- **Task description**: Write out the lines below exactly, beginning at the one with "We return to" and stopping after the one with "## Variant 10"; the pictures are not copied.

- **Records for the exercise**:

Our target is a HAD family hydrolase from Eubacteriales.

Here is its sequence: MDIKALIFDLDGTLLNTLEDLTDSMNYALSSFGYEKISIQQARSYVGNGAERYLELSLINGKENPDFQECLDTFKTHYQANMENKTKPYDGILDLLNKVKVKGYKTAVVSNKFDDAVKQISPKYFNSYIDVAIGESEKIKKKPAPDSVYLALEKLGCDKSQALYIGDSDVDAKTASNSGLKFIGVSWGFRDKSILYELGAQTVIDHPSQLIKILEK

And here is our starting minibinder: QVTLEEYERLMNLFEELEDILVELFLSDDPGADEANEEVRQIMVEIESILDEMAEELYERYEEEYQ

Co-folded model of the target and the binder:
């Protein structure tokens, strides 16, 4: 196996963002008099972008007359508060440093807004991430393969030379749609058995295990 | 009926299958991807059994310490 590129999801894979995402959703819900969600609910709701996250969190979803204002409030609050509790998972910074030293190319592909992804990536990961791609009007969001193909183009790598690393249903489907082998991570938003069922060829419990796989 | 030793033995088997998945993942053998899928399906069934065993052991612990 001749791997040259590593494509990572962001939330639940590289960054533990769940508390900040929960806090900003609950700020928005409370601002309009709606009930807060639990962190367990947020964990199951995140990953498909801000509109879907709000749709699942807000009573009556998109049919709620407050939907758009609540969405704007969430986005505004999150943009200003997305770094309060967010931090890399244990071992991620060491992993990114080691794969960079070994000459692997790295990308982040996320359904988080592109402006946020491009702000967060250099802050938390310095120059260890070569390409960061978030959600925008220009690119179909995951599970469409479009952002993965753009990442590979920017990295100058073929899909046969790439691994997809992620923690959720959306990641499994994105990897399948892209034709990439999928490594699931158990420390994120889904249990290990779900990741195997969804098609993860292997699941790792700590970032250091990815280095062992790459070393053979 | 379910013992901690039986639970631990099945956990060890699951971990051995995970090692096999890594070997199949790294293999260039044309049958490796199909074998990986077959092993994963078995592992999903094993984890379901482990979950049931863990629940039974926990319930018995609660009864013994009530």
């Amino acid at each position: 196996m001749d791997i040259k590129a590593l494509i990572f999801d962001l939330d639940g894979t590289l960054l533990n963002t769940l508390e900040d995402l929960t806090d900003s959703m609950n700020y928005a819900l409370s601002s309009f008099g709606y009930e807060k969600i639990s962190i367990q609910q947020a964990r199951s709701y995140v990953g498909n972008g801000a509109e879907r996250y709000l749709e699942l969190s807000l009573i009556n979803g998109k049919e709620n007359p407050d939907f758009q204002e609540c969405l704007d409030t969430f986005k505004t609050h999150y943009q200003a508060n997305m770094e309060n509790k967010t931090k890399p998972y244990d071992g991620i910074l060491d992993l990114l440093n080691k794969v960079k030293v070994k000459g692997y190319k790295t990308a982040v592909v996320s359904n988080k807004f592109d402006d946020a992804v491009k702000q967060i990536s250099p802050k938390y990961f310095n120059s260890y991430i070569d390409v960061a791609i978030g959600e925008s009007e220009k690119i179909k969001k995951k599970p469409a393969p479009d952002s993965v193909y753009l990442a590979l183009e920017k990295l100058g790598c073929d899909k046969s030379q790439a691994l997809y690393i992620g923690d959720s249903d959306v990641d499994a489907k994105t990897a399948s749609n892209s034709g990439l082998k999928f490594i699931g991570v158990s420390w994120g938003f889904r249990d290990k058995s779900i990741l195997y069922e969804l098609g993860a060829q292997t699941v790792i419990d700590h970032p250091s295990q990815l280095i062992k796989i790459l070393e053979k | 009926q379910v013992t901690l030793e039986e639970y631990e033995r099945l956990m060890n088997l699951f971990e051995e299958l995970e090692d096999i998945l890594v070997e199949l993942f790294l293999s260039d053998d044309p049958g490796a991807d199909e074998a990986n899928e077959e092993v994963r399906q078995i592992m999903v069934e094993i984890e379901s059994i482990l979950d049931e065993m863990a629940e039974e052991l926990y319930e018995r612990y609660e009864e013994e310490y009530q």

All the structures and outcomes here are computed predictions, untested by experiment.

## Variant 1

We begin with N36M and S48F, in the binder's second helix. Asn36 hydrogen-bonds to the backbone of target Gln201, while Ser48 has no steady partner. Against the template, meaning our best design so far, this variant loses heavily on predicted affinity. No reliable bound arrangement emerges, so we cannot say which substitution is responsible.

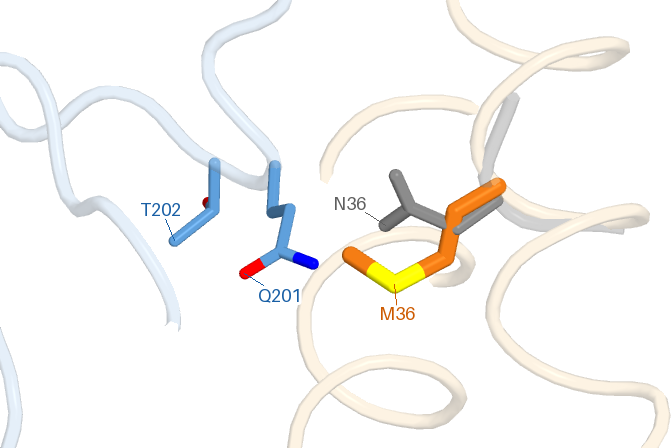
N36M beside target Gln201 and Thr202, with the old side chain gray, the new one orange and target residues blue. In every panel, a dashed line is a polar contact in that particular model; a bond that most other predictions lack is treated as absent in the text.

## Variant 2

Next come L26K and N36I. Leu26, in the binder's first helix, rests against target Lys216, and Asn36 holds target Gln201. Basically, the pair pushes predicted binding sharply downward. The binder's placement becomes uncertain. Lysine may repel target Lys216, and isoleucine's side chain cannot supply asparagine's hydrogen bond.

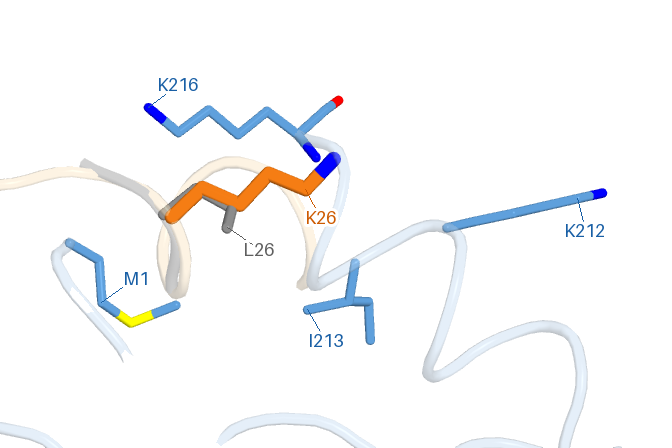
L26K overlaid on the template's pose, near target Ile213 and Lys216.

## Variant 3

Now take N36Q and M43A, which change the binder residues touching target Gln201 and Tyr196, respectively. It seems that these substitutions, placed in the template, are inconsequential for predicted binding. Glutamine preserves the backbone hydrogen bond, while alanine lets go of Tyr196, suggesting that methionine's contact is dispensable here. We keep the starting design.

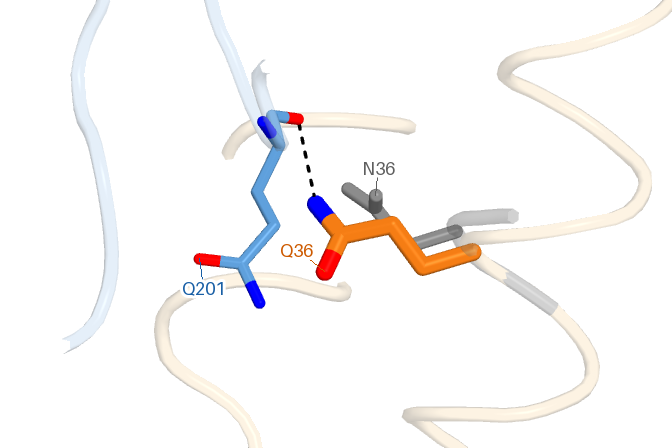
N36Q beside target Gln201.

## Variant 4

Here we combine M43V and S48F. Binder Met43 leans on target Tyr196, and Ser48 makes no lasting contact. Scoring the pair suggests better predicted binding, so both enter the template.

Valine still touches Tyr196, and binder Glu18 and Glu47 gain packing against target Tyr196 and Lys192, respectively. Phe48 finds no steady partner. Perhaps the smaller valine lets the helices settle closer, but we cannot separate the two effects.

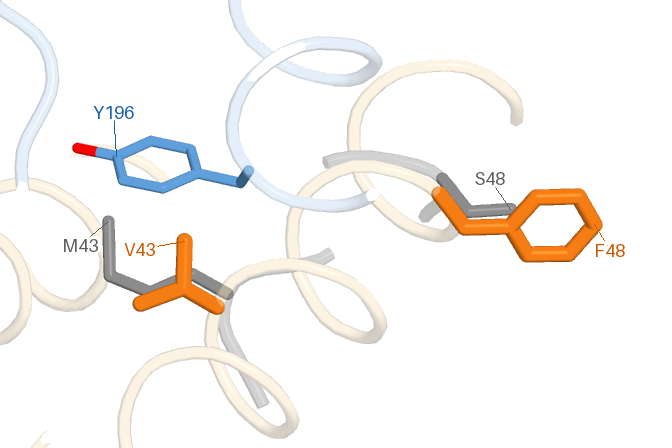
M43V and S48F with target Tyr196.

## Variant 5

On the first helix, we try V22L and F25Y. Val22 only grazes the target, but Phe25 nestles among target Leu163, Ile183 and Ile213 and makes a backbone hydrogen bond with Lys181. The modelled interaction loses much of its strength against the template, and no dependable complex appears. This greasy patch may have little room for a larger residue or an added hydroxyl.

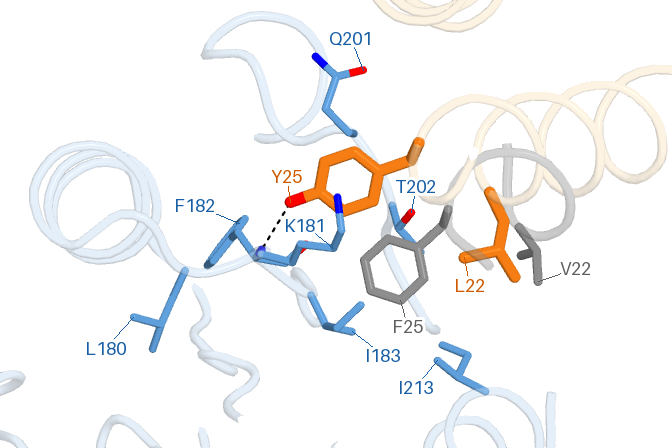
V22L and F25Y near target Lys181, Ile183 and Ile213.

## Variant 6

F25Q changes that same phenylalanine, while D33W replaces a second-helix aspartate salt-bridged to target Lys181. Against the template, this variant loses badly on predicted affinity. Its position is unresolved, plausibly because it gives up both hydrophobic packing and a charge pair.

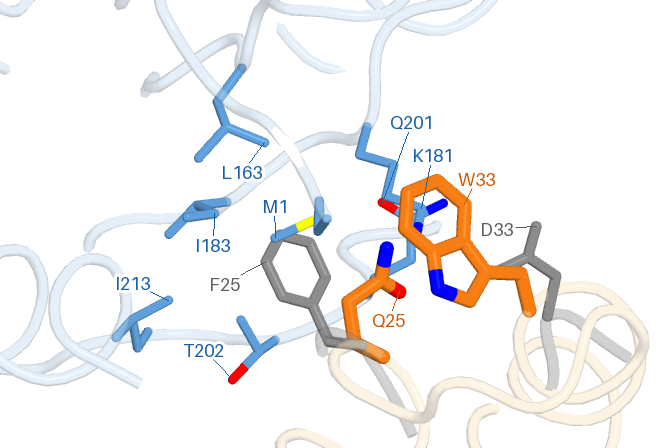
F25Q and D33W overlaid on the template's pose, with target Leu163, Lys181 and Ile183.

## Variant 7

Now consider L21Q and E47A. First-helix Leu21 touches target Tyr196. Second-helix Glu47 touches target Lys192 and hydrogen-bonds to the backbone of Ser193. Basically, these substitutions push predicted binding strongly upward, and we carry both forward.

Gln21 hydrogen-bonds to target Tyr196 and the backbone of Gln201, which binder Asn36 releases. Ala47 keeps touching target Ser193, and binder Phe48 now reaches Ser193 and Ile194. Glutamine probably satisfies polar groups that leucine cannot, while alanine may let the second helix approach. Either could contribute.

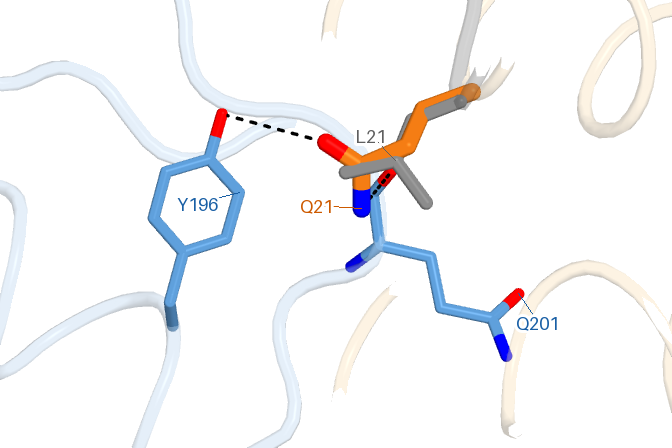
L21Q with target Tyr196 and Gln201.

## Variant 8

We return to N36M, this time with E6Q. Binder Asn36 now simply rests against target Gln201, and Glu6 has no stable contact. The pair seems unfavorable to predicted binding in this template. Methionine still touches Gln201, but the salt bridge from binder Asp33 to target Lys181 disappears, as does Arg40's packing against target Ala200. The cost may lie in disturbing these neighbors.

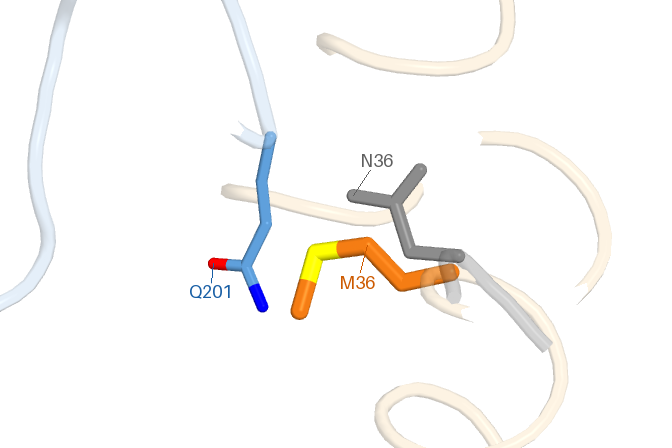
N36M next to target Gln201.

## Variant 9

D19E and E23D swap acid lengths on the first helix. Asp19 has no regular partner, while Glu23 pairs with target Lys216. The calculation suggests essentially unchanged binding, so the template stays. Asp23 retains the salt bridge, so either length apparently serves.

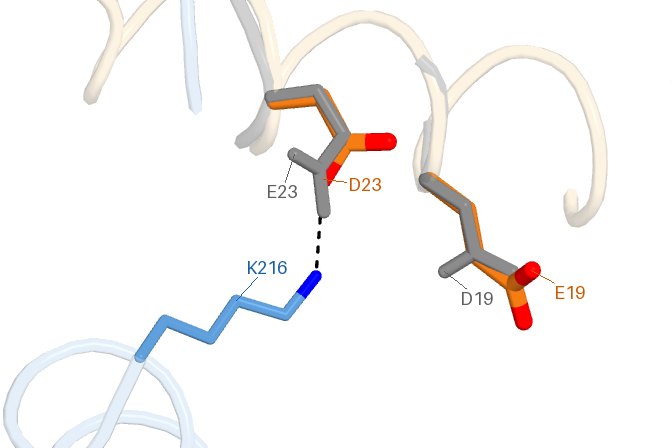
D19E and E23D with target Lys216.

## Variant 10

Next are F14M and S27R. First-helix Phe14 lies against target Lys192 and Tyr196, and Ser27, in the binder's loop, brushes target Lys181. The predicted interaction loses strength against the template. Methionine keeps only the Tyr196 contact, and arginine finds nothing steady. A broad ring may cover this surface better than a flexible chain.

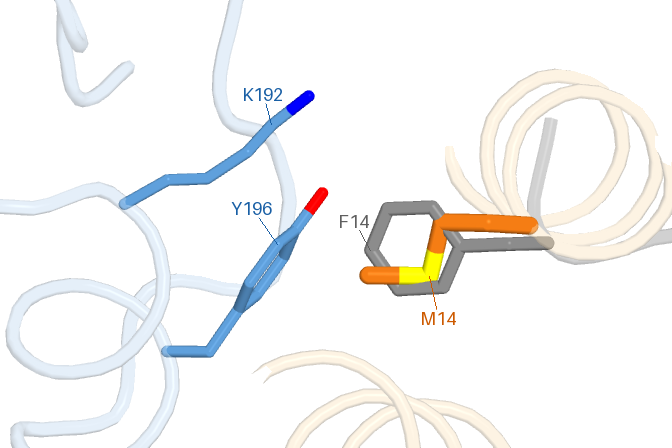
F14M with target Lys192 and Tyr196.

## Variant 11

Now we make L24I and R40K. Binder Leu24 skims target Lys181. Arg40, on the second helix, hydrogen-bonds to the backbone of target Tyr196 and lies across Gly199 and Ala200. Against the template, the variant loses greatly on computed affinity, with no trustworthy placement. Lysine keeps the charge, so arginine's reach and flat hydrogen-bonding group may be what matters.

- **Answer area**:
We return to N36M, this time with E6Q. Binder Asn36 now simply rests against target Gln201, and Glu6 has no stable contact. The pair seems unfavorable to predicted binding in this template. Methionine still touches Gln201, but the salt bridge from binder Asp33 to target Lys181 disappears, as does Arg40's packing against target Ala200. The cost may lie in disturbing these neighbors.

N36M next to target Gln201.

## Variant 9

D19E and E23D swap acid lengths on the first helix. Asp19 has no regular partner, while Glu23 pairs with target Lys216. The calculation suggests essentially unchanged binding, so the template stays. Asp23 retains the salt bridge, so either length apparently serves.

D19E and E23D with target Lys216.

## Variant 10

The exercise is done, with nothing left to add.